他以為來的村婦,都是些無知的婆娘,嚇唬幾句也就走了。
可是,蕭玉蓮一見小夥計要動手,立馬火大了!
哎喲喂,這珠寶行是賣珠寶的?還是開全武行的?特麼這怎麼三句話沒說完,就要動手?
這小夥計挺橫啊?
想到這兒,蕭玉蓮回頭一擺手,示意驚怒不已的喬氏等人坐下來,然後自己也穩穩噹噹地坐在了小夥計對面的長凳上,慢條斯理地朝他一揮手,「去,喊你們店裡能做主能當家的出來說話。」
「你……」小夥計見沒嚇唬住蕭玉蓮,反而還被人家給輕視了,剛想要再爆粗口,可眼角一瞄裡間,見管事兒的踱步而來,忙收回了到嘴邊的話,改為笑臉就道,「呵呵……這位大姐,咱們珠寶行除了賣珠寶,就是收珠寶,您看您……」
蕭玉蓮斜睨了他一眼,淡淡地道,「既然你管我叫一聲大姐,那大姐就免費送你一句良言,叫做「和氣生財,切莫以貌取人!」這話你可得好好記心裡去,若不然指不定哪天,就你這劣根性的奴才,說不得就被老闆給炒魷魚了。

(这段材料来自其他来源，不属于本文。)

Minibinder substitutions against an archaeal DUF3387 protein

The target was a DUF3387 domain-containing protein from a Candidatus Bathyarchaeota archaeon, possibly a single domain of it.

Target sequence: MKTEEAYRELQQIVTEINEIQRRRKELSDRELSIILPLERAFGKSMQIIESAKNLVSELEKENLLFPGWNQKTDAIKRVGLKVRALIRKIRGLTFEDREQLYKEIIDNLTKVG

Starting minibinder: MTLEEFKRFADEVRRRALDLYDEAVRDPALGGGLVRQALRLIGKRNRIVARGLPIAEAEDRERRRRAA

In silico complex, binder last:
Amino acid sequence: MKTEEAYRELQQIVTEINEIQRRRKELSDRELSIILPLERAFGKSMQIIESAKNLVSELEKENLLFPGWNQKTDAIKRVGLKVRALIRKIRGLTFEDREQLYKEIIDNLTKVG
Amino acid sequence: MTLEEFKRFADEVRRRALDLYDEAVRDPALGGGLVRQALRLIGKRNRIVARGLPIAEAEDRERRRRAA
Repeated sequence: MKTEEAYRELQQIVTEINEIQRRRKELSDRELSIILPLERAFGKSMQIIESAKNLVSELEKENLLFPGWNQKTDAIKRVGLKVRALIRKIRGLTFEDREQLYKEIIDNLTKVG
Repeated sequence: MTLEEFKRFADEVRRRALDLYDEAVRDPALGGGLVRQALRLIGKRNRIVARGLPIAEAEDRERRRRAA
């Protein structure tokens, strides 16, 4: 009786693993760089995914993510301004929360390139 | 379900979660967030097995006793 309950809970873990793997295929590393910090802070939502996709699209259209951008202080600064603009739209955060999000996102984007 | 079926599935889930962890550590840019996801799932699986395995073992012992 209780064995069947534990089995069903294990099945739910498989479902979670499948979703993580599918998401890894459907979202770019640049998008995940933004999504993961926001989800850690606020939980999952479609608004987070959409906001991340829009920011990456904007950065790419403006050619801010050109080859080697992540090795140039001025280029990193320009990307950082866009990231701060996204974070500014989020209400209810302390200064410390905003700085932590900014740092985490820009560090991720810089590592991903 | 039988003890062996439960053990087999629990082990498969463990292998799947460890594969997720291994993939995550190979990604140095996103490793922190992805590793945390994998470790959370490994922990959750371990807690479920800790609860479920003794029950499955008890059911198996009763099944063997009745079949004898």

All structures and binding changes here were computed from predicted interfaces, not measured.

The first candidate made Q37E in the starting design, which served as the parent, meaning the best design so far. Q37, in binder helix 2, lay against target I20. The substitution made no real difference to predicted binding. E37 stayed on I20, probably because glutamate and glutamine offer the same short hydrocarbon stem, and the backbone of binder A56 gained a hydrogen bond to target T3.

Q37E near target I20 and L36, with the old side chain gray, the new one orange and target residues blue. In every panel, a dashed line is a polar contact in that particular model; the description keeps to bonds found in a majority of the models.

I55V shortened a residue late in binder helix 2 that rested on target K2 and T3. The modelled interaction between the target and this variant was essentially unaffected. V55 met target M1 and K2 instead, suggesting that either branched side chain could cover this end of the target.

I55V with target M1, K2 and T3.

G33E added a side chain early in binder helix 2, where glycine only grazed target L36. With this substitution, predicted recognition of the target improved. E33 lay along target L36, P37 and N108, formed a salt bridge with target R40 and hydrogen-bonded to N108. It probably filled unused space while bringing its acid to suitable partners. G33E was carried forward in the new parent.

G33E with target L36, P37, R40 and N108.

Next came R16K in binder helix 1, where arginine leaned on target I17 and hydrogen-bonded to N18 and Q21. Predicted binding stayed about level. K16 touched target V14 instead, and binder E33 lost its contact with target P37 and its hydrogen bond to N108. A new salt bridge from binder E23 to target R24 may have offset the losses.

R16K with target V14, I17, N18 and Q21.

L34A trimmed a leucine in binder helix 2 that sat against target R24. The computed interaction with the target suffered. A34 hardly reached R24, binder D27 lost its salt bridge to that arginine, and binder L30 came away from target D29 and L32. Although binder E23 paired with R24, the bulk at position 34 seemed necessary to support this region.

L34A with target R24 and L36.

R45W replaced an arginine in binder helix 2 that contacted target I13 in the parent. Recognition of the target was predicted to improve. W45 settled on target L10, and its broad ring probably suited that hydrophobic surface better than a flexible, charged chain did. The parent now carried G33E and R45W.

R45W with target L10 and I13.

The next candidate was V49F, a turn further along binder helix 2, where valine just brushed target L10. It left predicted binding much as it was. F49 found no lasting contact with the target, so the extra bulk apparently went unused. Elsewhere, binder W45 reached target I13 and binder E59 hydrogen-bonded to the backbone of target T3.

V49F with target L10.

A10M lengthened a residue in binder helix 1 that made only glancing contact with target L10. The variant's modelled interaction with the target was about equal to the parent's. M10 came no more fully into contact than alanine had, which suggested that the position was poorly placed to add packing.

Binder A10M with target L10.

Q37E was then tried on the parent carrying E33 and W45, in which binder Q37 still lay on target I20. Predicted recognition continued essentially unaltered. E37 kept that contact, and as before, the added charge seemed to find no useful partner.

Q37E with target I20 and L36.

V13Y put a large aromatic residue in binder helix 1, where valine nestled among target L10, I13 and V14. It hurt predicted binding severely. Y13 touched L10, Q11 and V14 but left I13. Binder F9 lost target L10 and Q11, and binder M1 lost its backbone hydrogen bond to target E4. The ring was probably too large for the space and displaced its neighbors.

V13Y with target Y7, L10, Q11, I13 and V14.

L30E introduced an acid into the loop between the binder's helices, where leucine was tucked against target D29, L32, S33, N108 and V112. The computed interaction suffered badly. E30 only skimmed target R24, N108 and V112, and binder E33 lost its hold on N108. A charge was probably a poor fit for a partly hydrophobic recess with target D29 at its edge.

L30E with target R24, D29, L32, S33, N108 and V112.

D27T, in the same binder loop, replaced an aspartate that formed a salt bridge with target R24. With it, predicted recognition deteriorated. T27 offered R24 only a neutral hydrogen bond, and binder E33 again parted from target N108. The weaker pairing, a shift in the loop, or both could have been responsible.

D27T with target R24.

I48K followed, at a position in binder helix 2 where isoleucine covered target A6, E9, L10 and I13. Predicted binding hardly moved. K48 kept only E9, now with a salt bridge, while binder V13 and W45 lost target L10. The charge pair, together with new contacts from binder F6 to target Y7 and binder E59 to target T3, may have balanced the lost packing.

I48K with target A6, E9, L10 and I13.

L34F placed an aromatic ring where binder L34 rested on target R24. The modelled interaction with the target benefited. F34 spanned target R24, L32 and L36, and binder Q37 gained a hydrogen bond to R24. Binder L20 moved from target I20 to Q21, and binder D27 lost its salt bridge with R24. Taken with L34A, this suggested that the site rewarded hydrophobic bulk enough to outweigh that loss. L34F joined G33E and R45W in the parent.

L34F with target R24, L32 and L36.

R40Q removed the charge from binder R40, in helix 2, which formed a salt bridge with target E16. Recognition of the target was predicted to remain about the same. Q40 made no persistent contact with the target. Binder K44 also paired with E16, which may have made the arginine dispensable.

」
炒魷魚?這話是什麼意思?
在場所有的人都聽糊塗了,劉氏嘴快,就揚聲問道,「妹子,炒……魷什麼魚?啥意思?」
問出了所有人的疑問,眾人支楞起了耳朵。
蕭玉蓮微微一笑,「炒魷魚嘛,意思很簡單,就是說,像這位小夥計這般惡劣的態度招待上門的顧客,他的老闆若是能容忍他,不辭掉他,必然是他親爹!」
「噗哧……」一個沒忍住,屋裡的人都忍不住笑了起來。
有那剛走進來的顧客,不明所以,見屋裡的人都在笑,還以為走錯了地方,或者是自己身上哪裡有什麼不妥,都被笑的莫名其妙好不尷尬。
「吧嗒」,裡間的帘子一掀開,走出來一位年輕的後生。
這後生一身白色錦緞直綴,手握玉笛,長髮披肩,面色冷峻,雙眼如鷹,看了看身邊哆嗦的小夥計,又瞧了瞧笑魘如花的蕭玉蓮,不覺心中一動。
嗯?這女子……某家怎麼看著這般眼熟?
就見眼前的這位小娘子雖然梳著婦人髻,卻是螓首峨眉,面色如脂。尤其是含嬌似嗔的杏眼,巧笑嫣然。
這女子容貌氣質,溫婉優雅,哪裡像是從鄉下來的村婦?
哎呀奇怪呀,小村婦分明是在哪裡見過,卻想不起來了呢?
「喂,」蕭玉蓮見出來的這位英俊後生眼神直直地盯著自己,便是不悅地道,「如果沒看錯的話,你是這珠寶行的管事兒的?請問你們這珠寶行是什麼規矩啊?」
那後生聞言,不覺一愣,忙客氣地溫聲道,「這位小娘子,您這話什麼意思?」
「什麼意思?你還好意思問什麼意思啊?我們一行人來你這貴寶行,目的不是買首飾就是賣珠寶,你們不說熱情地接待,反而屢次無禮,你說我說的是什麼意思?」
蕭玉蓮嘴裡不饒人,可心裡早就被眼前這位美男給帥得心頭直跳,再聽小帥哥那富有磁性的聲音,我嘞個去呀……這是想要人命的節奏啊!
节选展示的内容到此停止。